### Problem requirements
The following data has a line with "Every structure and" and a line with "## The central". Write out exactly those lines and all the lines between them.

### Material provided
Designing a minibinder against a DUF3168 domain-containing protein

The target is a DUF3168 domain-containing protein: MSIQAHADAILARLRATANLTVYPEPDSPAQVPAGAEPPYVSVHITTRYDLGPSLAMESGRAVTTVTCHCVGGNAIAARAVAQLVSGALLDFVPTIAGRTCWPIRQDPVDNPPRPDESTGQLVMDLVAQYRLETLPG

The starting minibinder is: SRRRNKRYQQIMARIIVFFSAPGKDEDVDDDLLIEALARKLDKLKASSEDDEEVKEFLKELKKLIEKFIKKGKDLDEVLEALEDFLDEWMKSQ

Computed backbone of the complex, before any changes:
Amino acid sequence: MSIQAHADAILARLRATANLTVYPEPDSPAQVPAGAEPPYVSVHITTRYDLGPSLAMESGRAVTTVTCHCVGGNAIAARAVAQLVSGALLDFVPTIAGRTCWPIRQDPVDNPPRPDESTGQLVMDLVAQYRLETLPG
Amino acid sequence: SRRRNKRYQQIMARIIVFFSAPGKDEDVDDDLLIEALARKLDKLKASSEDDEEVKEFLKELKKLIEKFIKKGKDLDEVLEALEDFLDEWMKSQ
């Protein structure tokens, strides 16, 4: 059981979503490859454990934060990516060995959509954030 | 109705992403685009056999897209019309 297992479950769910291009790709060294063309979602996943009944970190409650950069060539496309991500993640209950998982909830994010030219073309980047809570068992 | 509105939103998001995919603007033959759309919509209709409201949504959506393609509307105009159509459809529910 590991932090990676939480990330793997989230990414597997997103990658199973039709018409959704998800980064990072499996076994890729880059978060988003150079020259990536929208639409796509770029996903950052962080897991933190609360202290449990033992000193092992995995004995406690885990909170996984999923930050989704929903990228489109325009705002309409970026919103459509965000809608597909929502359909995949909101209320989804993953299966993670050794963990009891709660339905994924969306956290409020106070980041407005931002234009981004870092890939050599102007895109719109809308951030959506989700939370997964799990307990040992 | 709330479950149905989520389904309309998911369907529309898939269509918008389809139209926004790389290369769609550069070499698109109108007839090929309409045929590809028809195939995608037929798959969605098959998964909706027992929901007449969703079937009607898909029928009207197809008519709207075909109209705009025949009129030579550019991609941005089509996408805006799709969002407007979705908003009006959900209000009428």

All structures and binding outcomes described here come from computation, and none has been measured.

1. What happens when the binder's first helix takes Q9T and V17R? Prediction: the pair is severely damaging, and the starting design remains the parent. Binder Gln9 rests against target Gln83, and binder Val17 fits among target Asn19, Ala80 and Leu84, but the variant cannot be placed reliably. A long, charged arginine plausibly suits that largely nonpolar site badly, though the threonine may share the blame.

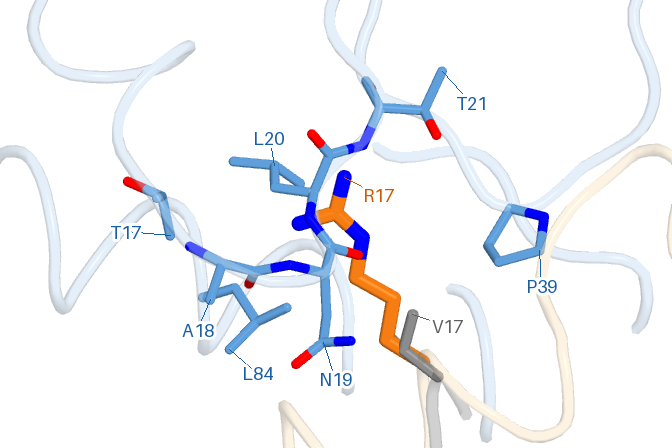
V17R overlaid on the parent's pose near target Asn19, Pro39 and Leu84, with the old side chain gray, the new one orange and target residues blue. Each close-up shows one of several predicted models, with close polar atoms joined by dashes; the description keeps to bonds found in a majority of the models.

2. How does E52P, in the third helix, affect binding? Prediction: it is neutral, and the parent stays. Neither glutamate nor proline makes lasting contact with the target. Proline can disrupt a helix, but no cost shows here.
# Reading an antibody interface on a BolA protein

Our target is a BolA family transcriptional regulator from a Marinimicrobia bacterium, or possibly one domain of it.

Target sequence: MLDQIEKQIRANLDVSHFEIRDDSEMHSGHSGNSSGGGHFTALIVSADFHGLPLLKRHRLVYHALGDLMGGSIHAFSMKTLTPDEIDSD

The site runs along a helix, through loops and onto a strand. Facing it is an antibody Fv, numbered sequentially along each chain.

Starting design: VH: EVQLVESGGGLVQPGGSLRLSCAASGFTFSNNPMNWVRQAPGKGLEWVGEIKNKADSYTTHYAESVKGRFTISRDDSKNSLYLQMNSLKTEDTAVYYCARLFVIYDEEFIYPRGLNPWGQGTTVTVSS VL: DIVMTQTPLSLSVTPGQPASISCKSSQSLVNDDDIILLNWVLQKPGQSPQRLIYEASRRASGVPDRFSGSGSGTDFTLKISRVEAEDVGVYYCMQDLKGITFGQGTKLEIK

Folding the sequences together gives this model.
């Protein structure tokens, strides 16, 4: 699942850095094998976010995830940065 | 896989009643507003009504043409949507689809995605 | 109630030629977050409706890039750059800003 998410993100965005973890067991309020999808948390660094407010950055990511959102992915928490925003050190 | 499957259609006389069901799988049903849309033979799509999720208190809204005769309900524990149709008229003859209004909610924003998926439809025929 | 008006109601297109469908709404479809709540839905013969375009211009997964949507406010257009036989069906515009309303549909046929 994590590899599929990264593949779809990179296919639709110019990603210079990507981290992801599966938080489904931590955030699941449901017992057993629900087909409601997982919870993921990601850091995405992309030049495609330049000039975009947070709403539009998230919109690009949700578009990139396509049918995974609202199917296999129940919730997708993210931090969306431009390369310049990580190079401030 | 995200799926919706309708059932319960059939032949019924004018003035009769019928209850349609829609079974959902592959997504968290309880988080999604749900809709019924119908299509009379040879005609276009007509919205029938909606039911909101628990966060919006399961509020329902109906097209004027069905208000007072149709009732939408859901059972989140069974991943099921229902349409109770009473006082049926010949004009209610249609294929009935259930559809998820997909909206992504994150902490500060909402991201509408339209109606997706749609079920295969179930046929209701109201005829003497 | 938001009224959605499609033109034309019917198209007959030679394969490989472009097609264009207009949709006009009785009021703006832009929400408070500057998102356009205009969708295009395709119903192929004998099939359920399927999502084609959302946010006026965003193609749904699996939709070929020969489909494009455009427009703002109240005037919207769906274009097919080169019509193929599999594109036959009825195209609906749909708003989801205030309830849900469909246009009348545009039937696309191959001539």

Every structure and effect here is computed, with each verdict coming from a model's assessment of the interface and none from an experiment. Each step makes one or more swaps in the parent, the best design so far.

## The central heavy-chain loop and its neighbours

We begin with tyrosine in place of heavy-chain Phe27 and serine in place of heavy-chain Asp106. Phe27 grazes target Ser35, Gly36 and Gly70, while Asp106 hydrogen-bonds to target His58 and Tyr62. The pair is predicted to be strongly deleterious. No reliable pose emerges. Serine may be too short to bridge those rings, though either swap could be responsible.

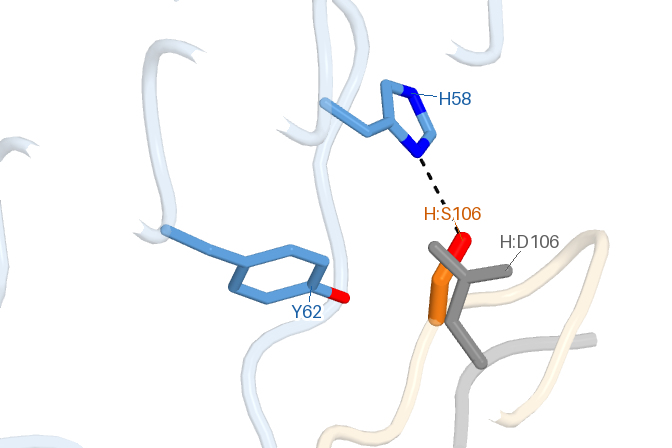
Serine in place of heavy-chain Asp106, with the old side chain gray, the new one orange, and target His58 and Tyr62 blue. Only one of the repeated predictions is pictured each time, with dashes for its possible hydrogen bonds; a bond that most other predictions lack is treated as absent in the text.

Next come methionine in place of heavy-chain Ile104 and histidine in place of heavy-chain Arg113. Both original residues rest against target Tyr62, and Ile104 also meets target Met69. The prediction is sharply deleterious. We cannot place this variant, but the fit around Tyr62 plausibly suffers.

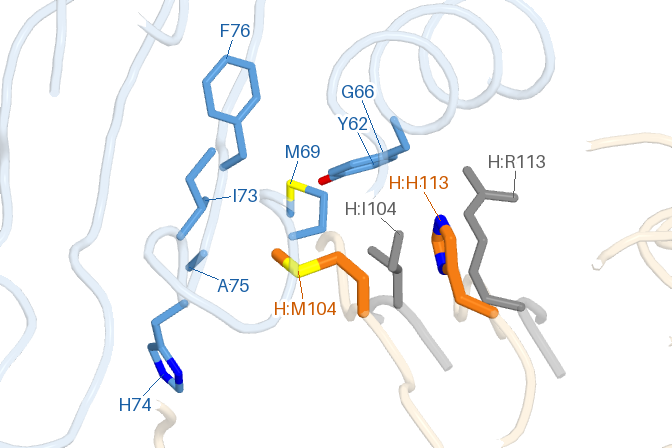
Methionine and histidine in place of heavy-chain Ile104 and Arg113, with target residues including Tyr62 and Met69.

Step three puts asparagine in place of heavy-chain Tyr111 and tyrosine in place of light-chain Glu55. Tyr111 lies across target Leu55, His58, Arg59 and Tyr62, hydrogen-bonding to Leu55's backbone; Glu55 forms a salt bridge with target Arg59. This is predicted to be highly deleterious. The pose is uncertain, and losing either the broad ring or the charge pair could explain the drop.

### Result of this task
Every structure and effect here is computed, with each verdict coming from a model's assessment of the interface and none from an experiment. Each step makes one or more swaps in the parent, the best design so far.

## The central heavy-chain loop and its neighbours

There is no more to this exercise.